The key methodologies of modern logic synthesis techniques are conducted on multi-level technology-independent representations such as And-Inverter-Graphs (AIGs) of the digital logic via directed-acyclic-graph (DAGs) traversal based structural rewriting, resubstitution, and refactoring. Existing state-of-the-art DAG-aware logic synthesis algorithms are all designed to perform stand-alone optimizations during a single DAG traversal. However, we empirically identify and demonstrate that these algorithms are limited in quality-of-results and runtime complexity due to this design concept. This work proposes Synthesis Orchestration, which orchestrates stand-alone operations within the single traversal of AIG. Thus, orchestration method explores more optimization opportunities and results in better performance. Our experimental results are comprehensively conducted on all 104 designs collected from ISCAS'85/89/99, VTR, and EPFL benchmark suites, with consistent logic minimization improvements over rewriting, resubstitution, refactoring, leading to an average of 4% more node reduction with improved runtime efficiency for the single optimization.
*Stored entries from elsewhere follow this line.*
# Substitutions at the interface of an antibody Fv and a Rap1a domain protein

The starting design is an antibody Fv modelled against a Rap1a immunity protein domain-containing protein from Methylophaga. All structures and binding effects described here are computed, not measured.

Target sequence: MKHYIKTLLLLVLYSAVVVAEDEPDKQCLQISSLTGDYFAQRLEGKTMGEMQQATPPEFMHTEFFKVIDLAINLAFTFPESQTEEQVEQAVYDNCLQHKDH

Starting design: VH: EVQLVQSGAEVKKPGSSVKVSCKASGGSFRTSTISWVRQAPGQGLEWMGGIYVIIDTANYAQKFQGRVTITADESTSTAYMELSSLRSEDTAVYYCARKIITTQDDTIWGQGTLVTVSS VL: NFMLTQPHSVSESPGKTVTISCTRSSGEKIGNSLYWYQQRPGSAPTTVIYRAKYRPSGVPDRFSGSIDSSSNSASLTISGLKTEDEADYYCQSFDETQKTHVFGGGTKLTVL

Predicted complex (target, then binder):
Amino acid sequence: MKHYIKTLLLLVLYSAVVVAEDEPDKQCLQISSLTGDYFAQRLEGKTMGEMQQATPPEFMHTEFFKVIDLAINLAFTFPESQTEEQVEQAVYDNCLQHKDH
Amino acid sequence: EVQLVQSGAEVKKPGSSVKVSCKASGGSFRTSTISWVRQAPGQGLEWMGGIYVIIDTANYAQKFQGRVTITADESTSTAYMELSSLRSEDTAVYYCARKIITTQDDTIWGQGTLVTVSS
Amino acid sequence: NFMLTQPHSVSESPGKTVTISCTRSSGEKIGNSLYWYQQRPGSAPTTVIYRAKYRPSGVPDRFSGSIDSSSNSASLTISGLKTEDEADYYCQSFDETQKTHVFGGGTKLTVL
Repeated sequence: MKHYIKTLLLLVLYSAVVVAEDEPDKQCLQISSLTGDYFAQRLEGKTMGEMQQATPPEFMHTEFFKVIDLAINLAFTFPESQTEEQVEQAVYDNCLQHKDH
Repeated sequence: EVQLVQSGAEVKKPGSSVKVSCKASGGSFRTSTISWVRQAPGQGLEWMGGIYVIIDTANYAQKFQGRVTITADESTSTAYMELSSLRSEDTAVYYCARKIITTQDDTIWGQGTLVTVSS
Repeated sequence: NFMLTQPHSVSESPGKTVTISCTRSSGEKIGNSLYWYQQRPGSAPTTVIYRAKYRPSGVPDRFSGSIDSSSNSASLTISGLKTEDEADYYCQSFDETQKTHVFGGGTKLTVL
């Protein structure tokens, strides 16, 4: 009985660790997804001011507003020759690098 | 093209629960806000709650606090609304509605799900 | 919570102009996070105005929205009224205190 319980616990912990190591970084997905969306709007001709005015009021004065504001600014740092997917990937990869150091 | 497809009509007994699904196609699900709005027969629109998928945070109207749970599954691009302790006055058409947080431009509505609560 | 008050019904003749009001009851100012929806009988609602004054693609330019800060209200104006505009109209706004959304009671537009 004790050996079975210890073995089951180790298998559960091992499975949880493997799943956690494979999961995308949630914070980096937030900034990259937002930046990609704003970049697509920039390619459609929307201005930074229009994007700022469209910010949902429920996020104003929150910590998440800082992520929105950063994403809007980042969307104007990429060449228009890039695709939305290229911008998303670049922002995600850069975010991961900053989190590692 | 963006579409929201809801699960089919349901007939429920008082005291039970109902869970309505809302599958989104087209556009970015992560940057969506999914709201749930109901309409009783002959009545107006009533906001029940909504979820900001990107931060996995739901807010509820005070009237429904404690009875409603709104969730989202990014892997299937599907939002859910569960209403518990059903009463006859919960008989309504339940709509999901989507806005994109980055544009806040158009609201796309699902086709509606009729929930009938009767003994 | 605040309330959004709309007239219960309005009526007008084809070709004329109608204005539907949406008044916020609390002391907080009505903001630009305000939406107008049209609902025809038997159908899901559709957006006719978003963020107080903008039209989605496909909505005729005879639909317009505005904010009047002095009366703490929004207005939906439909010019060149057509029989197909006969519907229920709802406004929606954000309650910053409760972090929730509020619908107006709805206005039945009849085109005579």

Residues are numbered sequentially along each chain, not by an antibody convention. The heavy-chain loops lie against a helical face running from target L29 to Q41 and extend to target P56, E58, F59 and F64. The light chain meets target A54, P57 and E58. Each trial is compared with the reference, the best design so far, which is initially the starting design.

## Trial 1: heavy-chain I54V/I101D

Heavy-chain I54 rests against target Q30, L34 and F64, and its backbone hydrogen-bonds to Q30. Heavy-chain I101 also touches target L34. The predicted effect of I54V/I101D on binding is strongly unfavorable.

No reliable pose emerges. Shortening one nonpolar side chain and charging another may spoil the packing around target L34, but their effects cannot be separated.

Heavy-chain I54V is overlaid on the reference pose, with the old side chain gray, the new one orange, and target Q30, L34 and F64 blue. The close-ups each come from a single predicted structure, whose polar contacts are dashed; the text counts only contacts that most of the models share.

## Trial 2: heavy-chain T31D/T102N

Moreover, we evaluate orchestration as a plug-in algorithm in resyn and resyn3 flows in ABC, which demonstrates consistent logic minimization improvements (3.8% and 10.9% more node reduction on average). The runtime analysis demonstrates the orchestration outperforms stand-alone algorithms in both AIG minimization and runtime efficiency. Finally, we integrate the orchestration into OpenROAD for end-to-end performance evaluation. Our results demonstrate the advantages of the orchestration optimization technique, even after technology mapping and post-routing in the design flow have been conducted.